When he finished that song (whew!) I sat next to a pregnant lady, who commented on how sexy that was. When I agreed, she told me that she was carrying his child, and when I looked down at her 5-month gone belly, the head of the baby was fully developed, and growing OUTSIDE the uterus.

Throw a rune at THAT one and tell me what the fuck that means! :)

November 8, 2008 at 9:38 AM  
Blogger PENolan said...

I'm pretty good at dream interpretation from a couple of perspectives since we talk about dreams in my therapy all the time. We're going to look at this one like a vision quest and get high before we discuss it further.

As for taking care of myself before I can take care of others - that was the great message I learned in the loony bin. Can't take care of anyone from the loony bin. That was 13 years ago, though, and I'm still working on it. Talk about entrenched, outmoded conditioning (another rune: Othilo).

I'm always glad to hear from you, Dissed. You're a trailblazer.

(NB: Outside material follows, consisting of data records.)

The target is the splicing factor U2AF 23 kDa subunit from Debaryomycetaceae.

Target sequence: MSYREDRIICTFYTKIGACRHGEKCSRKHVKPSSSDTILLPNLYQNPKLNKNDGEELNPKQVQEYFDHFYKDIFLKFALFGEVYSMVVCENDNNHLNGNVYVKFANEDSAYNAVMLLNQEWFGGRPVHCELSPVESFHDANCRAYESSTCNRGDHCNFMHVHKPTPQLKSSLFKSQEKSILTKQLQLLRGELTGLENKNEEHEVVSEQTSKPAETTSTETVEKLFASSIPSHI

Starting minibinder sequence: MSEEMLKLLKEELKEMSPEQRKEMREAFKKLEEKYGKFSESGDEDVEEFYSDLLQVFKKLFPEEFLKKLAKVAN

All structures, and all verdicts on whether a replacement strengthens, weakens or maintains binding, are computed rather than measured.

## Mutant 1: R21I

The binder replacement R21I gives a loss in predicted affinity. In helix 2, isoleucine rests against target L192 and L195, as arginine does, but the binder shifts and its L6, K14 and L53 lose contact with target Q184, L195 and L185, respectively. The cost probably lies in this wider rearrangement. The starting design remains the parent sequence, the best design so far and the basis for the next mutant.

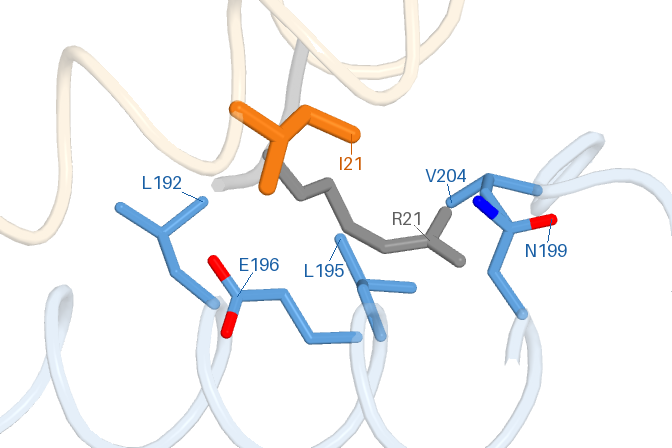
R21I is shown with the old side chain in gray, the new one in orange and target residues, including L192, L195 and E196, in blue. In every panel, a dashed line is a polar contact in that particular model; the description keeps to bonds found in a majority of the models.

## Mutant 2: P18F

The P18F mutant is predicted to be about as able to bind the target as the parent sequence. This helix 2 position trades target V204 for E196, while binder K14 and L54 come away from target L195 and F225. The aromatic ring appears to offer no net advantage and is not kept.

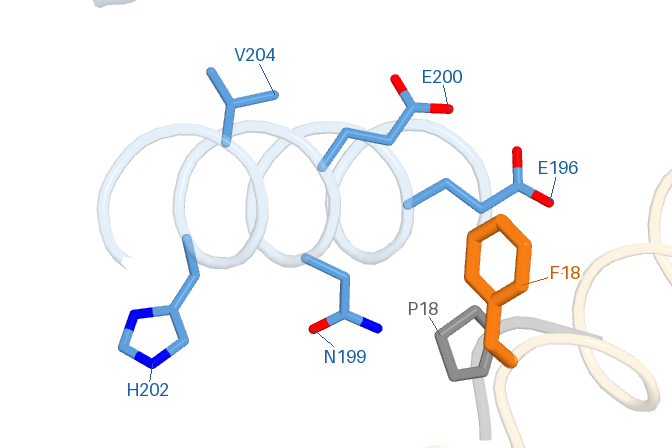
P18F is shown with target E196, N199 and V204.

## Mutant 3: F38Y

Are you able to have a conversation with your mom now that the election is over?

November 8, 2008 at 10:49 AM  
Blogger Gail said...

Hi Trish

Whenever I dream of food or think about dreaming about food it usually revolves around nurturing myself, as in "comfort food".

I know all too well the 'dominant force of certain male-types where one loses one's identity. When you are in a relationship where that is NOT so, you will know it immediately.

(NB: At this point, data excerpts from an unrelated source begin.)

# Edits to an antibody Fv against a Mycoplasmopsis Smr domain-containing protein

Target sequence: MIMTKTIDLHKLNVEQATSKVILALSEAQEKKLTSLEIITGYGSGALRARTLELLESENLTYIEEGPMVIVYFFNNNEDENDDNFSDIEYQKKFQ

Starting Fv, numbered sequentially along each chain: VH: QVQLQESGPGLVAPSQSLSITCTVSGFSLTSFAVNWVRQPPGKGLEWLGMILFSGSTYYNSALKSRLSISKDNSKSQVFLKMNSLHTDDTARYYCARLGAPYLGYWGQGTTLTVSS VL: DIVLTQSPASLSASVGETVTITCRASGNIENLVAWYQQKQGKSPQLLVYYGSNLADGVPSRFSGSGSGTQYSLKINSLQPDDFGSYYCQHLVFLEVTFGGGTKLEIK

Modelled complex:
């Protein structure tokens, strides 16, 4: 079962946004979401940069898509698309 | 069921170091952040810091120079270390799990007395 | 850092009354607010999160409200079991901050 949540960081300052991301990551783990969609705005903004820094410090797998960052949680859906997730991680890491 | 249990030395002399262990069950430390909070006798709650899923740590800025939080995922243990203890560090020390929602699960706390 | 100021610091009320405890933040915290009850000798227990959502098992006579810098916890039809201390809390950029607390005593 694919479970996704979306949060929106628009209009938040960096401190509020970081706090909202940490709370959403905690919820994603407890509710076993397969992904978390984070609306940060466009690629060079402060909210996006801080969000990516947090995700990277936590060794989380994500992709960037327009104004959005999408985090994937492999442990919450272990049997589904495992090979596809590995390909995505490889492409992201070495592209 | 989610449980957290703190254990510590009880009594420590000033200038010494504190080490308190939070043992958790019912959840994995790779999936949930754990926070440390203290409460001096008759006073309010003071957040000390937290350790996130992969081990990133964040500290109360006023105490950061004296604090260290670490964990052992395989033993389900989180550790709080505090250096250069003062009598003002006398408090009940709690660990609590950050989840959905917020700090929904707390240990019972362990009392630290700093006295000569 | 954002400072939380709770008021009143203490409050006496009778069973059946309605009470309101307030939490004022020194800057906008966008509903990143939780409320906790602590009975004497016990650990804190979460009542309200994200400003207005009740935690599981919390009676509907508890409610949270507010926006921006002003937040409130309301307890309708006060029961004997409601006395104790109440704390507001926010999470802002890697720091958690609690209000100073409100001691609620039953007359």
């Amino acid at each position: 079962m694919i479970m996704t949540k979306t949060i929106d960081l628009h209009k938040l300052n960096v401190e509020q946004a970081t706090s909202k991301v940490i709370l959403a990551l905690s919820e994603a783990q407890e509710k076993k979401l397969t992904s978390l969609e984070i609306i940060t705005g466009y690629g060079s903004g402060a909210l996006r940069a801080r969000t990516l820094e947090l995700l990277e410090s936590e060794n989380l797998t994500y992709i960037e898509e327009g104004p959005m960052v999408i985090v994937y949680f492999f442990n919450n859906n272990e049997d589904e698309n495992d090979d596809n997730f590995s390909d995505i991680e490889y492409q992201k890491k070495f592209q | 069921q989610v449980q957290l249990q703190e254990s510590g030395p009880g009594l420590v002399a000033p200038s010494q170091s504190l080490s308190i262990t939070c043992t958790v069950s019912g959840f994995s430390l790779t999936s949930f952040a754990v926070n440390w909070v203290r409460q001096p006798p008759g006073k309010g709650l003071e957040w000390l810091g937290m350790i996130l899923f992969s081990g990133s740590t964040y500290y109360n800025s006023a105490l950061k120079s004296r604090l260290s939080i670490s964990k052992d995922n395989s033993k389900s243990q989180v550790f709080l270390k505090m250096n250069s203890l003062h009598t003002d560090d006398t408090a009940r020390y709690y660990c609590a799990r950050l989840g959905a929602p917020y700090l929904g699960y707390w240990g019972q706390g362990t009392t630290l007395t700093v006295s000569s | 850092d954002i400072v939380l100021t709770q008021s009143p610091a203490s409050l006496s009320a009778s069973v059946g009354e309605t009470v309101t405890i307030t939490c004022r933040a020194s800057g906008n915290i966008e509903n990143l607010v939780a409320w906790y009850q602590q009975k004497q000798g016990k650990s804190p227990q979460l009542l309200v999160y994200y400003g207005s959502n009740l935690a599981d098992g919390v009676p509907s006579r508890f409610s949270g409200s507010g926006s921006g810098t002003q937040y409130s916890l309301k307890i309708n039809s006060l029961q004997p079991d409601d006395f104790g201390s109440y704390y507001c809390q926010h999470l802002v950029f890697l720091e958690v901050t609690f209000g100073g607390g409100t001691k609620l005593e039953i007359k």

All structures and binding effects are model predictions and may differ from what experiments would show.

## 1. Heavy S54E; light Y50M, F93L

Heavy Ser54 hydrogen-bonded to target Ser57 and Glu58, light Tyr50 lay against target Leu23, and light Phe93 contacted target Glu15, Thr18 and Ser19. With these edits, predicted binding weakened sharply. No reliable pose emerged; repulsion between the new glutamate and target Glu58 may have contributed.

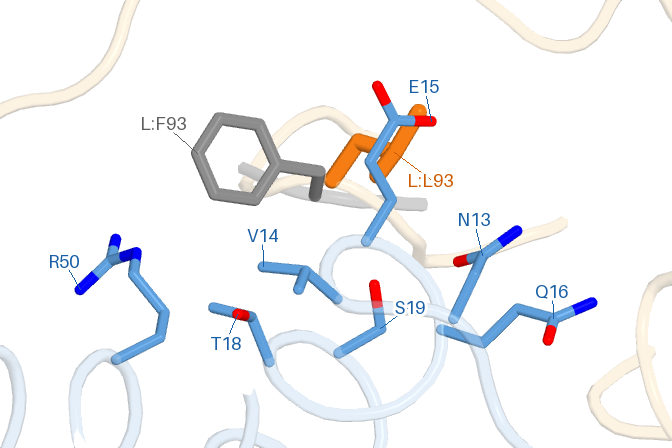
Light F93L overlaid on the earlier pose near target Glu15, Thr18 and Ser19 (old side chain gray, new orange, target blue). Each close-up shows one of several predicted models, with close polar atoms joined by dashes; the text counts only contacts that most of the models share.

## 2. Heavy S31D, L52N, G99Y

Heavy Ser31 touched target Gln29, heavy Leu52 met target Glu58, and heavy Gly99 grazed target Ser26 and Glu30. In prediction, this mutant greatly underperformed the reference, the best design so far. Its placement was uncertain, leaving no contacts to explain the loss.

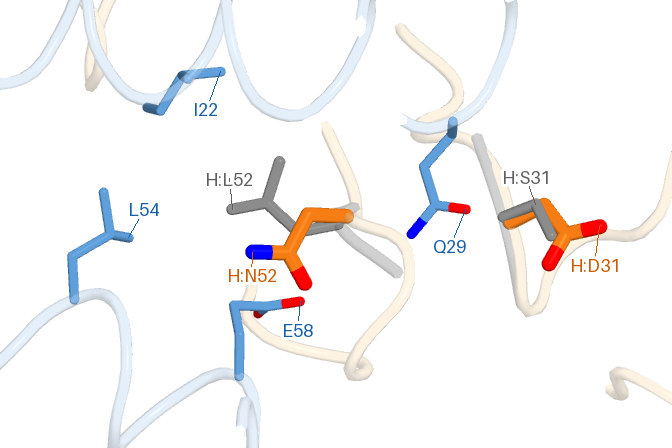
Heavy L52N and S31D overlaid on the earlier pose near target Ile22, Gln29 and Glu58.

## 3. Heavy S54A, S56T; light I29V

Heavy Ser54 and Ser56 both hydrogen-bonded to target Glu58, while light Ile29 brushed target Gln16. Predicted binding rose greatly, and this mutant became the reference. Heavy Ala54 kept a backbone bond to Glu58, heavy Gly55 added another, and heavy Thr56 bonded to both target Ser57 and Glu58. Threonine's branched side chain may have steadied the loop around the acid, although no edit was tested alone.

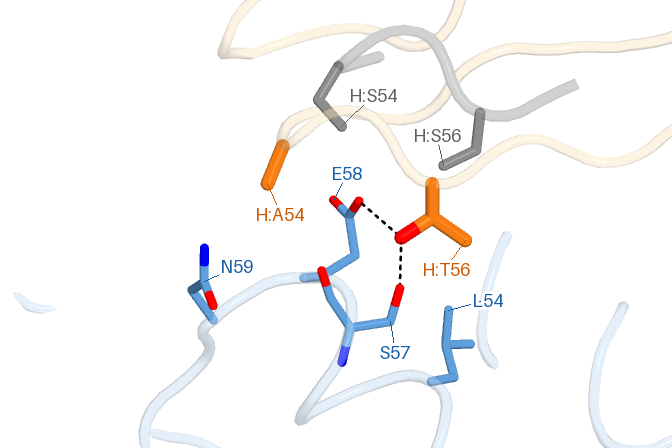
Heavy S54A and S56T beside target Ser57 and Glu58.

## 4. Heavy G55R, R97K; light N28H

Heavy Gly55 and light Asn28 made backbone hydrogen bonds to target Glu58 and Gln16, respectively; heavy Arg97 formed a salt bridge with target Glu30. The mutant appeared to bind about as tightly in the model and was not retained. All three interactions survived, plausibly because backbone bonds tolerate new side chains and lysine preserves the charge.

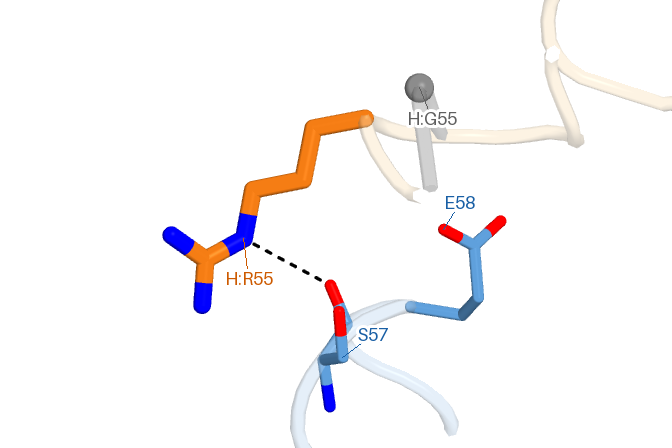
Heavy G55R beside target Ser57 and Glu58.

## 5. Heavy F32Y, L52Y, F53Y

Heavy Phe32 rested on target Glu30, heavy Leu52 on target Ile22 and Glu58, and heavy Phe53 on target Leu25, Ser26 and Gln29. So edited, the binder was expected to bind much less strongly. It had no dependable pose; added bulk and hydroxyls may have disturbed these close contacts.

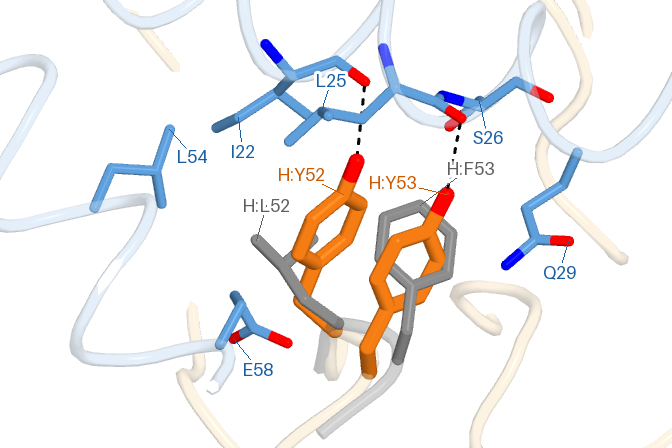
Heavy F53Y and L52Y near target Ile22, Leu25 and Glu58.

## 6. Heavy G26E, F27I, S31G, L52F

And also the whole know and care for yourself first before you can care for another is absolutely true. When I was 'alone' for some six years I came to know exactly who I am and no one could ever take that away from me, not ever. And alone as in no man, I had three kids at the time.!! And I made it. :-)

When I chose to love and be loved again, it was entirely different. I didn't "need" him I desired him from a place of pure intent. If he went away I knew, without question, I would be all right. Nothing in my life depended upon him staying. I could pay my mortgage, keep my car, buy my clothes, take care of my kids all on my own. I liked myself a lot. So loving was free and untangled. I loved him for who he was not for what void in me he could fill or need of mine to fix/save another. None of that was evident.

I do so love your process and self reflections. I am inspired by your honesty and your valour. I love whenever you mention Velvet. Mom to Mom, it is heartwarming to read about.
You are a 'helluva' gal Trish.

Love,
Gail (on the mend)
peace......

November 8, 2008 at 11:55 AM  
Anonymous Anonymous said...

Ma's on vacation, so I stick to the basics: Hope y'all are having fun; I fed the cat and watered the plants. Call me when you start home.

Meanwhile, my brain's running a different commentary: Hey MA. Sarah rode out on the horse she rode in on, and did you get a load of the bulges in those new Saks saddlebags?

I dream of houses. I've had some of my house dreams over and over for 30 years. I have the Old House Dream and the Finding Secret Rooms house dream. I've had dozens of dreams about the same man, but I've only met him in my sleep. He's aged along with me. If I ever see the houses or the man, I'll know them.